TASK DATA ::

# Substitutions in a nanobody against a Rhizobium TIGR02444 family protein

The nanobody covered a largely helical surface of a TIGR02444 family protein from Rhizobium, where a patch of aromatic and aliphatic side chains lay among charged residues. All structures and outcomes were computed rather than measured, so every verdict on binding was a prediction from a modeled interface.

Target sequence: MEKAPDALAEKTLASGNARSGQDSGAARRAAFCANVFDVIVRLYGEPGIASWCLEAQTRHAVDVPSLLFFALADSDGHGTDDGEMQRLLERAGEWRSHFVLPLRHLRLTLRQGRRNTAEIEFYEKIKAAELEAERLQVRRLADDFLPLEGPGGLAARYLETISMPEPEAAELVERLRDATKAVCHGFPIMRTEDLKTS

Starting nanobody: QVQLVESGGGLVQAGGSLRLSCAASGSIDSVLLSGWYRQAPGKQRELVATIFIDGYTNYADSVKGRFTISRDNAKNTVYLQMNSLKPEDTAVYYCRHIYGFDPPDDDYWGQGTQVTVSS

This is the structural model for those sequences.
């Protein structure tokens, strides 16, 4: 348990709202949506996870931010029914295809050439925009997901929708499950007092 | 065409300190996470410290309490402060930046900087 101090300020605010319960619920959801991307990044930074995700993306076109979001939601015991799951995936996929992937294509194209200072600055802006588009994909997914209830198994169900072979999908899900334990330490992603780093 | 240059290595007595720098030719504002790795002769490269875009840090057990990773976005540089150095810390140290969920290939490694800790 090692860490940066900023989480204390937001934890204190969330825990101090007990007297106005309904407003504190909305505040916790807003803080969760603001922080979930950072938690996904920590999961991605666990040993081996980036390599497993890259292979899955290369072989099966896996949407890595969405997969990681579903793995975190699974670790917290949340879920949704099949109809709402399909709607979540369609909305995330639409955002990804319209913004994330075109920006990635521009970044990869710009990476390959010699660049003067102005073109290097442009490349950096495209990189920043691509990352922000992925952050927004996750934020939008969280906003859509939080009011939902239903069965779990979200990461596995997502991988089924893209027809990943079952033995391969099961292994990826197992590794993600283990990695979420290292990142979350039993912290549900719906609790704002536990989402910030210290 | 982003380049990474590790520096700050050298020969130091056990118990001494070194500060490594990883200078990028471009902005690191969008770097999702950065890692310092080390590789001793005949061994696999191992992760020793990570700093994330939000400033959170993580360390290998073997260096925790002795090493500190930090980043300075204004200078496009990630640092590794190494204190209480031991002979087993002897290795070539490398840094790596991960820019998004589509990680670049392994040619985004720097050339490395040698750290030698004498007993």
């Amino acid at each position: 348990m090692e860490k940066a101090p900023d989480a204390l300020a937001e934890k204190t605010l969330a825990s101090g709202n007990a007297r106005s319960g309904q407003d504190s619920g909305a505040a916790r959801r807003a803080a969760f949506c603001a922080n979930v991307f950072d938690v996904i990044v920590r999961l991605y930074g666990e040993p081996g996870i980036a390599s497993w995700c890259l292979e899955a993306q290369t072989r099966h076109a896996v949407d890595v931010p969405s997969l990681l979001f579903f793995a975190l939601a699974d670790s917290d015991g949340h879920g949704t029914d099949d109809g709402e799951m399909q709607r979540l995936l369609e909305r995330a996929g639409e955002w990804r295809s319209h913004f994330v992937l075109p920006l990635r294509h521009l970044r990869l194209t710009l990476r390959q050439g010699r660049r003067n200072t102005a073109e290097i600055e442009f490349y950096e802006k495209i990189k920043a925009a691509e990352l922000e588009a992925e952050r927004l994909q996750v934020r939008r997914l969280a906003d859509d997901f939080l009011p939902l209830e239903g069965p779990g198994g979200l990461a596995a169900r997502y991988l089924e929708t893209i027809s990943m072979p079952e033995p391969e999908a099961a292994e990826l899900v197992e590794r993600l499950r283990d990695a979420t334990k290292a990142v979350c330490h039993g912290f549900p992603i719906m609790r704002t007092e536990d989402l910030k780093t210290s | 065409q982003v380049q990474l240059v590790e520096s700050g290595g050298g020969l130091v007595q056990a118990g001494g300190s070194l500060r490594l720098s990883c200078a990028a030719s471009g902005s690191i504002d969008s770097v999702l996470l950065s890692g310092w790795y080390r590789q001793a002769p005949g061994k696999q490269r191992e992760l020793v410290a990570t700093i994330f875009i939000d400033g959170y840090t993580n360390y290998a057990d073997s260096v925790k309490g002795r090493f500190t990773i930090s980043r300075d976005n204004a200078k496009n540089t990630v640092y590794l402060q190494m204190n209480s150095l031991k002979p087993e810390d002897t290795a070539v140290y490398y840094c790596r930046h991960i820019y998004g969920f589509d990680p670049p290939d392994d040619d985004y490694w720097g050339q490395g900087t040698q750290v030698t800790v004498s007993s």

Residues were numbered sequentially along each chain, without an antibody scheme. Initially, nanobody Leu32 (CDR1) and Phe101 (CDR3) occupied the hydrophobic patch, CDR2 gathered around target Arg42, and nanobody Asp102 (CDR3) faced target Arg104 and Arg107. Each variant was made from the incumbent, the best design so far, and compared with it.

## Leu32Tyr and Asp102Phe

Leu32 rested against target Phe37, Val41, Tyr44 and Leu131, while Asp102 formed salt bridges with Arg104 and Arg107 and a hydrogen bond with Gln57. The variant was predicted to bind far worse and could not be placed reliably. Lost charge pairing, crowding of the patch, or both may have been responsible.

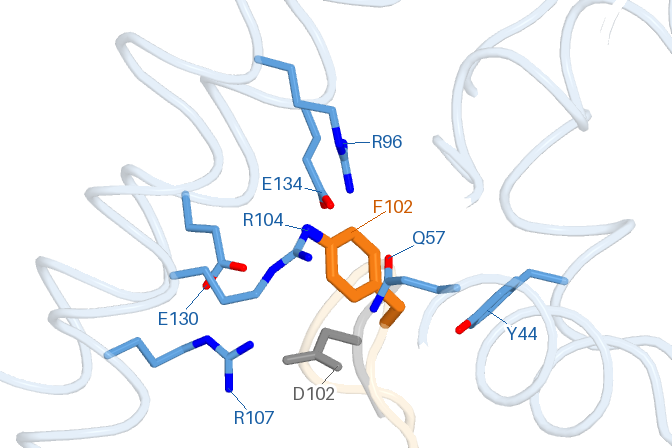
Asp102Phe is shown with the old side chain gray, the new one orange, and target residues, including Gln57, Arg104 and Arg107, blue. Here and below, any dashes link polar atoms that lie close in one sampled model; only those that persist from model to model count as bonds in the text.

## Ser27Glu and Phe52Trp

ASSIGNMENT :: In the copy, every entry must appear exactly as written, and no picture may appear.

RESPONSE FOR THIS EXERCISE ::
# Substitutions in a nanobody against a Rhizobium TIGR02444 family protein

The nanobody covered a largely helical surface of a TIGR02444 family protein from Rhizobium, where a patch of aromatic and aliphatic side chains lay among charged residues. All structures and outcomes were computed rather than measured, so every verdict on binding was a prediction from a modeled interface.

Target sequence: MEKAPDALAEKTLASGNARSGQDSGAARRAAFCANVFDVIVRLYGEPGIASWCLEAQTRHAVDVPSLLFFALADSDGHGTDDGEMQRLLERAGEWRSHFVLPLRHLRLTLRQGRRNTAEIEFYEKIKAAELEAERLQVRRLADDFLPLEGPGGLAARYLETISMPEPEAAELVERLRDATKAVCHGFPIMRTEDLKTS

Starting nanobody: QVQLVESGGGLVQAGGSLRLSCAASGSIDSVLLSGWYRQAPGKQRELVATIFIDGYTNYADSVKGRFTISRDNAKNTVYLQMNSLKPEDTAVYYCRHIYGFDPPDDDYWGQGTQVTVSS

This is the structural model for those sequences.
């Protein structure tokens, strides 16, 4: 348990709202949506996870931010029914295809050439925009997901929708499950007092 | 065409300190996470410290309490402060930046900087 101090300020605010319960619920959801991307990044930074995700993306076109979001939601015991799951995936996929992937294509194209200072600055802006588009994909997914209830198994169900072979999908899900334990330490992603780093 | 240059290595007595720098030719504002790795002769490269875009840090057990990773976005540089150095810390140290969920290939490694800790 090692860490940066900023989480204390937001934890204190969330825990101090007990007297106005309904407003504190909305505040916790807003803080969760603001922080979930950072938690996904920590999961991605666990040993081996980036390599497993890259292979899955290369072989099966896996949407890595969405997969990681579903793995975190699974670790917290949340879920949704099949109809709402399909709607979540369609909305995330639409955002990804319209913004994330075109920006990635521009970044990869710009990476390959010699660049003067102005073109290097442009490349950096495209990189920043691509990352922000992925952050927004996750934020939008969280906003859509939080009011939902239903069965779990979200990461596995997502991988089924893209027809990943079952033995391969099961292994990826197992590794993600283990990695979420290292990142979350039993912290549900719906609790704002536990989402910030210290 | 982003380049990474590790520096700050050298020969130091056990118990001494070194500060490594990883200078990028471009902005690191969008770097999702950065890692310092080390590789001793005949061994696999191992992760020793990570700093994330939000400033959170993580360390290998073997260096925790002795090493500190930090980043300075204004200078496009990630640092590794190494204190209480031991002979087993002897290795070539490398840094790596991960820019998004589509990680670049392994040619985004720097050339490395040698750290030698004498007993």
């Amino acid at each position: 348990m090692e860490k940066a101090p900023d989480a204390l300020a937001e934890k204190t605010l969330a825990s101090g709202n007990a007297r106005s319960g309904q407003d504190s619920g909305a505040a916790r959801r807003a803080a969760f949506c603001a922080n979930v991307f950072d938690v996904i990044v920590r999961l991605y930074g666990e040993p081996g996870i980036a390599s497993w995700c890259l292979e899955a993306q290369t072989r099966h076109a896996v949407d890595v931010p969405s997969l990681l979001f579903f793995a975190l939601a699974d670790s917290d015991g949340h879920g949704t029914d099949d109809g709402e799951m399909q709607r979540l995936l369609e909305r995330a996929g639409e955002w990804r295809s319209h913004f994330v992937l075109p920006l990635r294509h521009l970044r990869l194209t710009l990476r390959q050439g010699r660049r003067n200072t102005a073109e290097i600055e442009f490349y950096e802006k495209i990189k920043a925009a691509e990352l922000e588009a992925e952050r927004l994909q996750v934020r939008r997914l969280a906003d859509d997901f939080l009011p939902l209830e239903g069965p779990g198994g979200l990461a596995a169900r997502y991988l089924e929708t893209i027809s990943m072979p079952e033995p391969e999908a099961a292994e990826l899900v197992e590794r993600l499950r283990d990695a979420t334990k290292a990142v979350c330490h039993g912290f549900p992603i719906m609790r704002t007092e536990d989402l910030k780093t210290s | 065409q982003v380049q990474l240059v590790e520096s700050g290595g050298g020969l130091v007595q056990a118990g001494g300190s070194l500060r490594l720098s990883c200078a990028a030719s471009g902005s690191i504002d969008s770097v999702l996470l950065s890692g310092w790795y080390r590789q001793a002769p005949g061994k696999q490269r191992e992760l020793v410290a990570t700093i994330f875009i939000d400033g959170y840090t993580n360390y290998a057990d073997s260096v925790k309490g002795r090493f500190t990773i930090s980043r300075d976005n204004a200078k496009n540089t990630v640092y590794l402060q190494m204190n209480s150095l031991k002979p087993e810390d002897t290795a070539v140290y490398y840094c790596r930046h991960i820019y998004g969920f589509d990680p670049p290939d392994d040619d985004y490694w720097g050339q490395g900087t040698q750290v030698t800790v004498s007993s």

Residues were numbered sequentially along each chain, without an antibody scheme. Initially, nanobody Leu32 (CDR1) and Phe101 (CDR3) occupied the hydrophobic patch, CDR2 gathered around target Arg42, and nanobody Asp102 (CDR3) faced target Arg104 and Arg107. Each variant was made from the incumbent, the best design so far, and compared with it.

## Leu32Tyr and Asp102Phe

Leu32 rested against target Phe37, Val41, Tyr44 and Leu131, while Asp102 formed salt bridges with Arg104 and Arg107 and a hydrogen bond with Gln57. The variant was predicted to bind far worse and could not be placed reliably. Lost charge pairing, crowding of the patch, or both may have been responsible.

Asp102Phe is shown with the old side chain gray, the new one orange, and target residues, including Gln57, Arg104 and Arg107, blue. Here and below, any dashes link polar atoms that lie close in one sampled model; only those that persist from model to model count as bonds in the text.

## Ser27Glu and Phe52Trp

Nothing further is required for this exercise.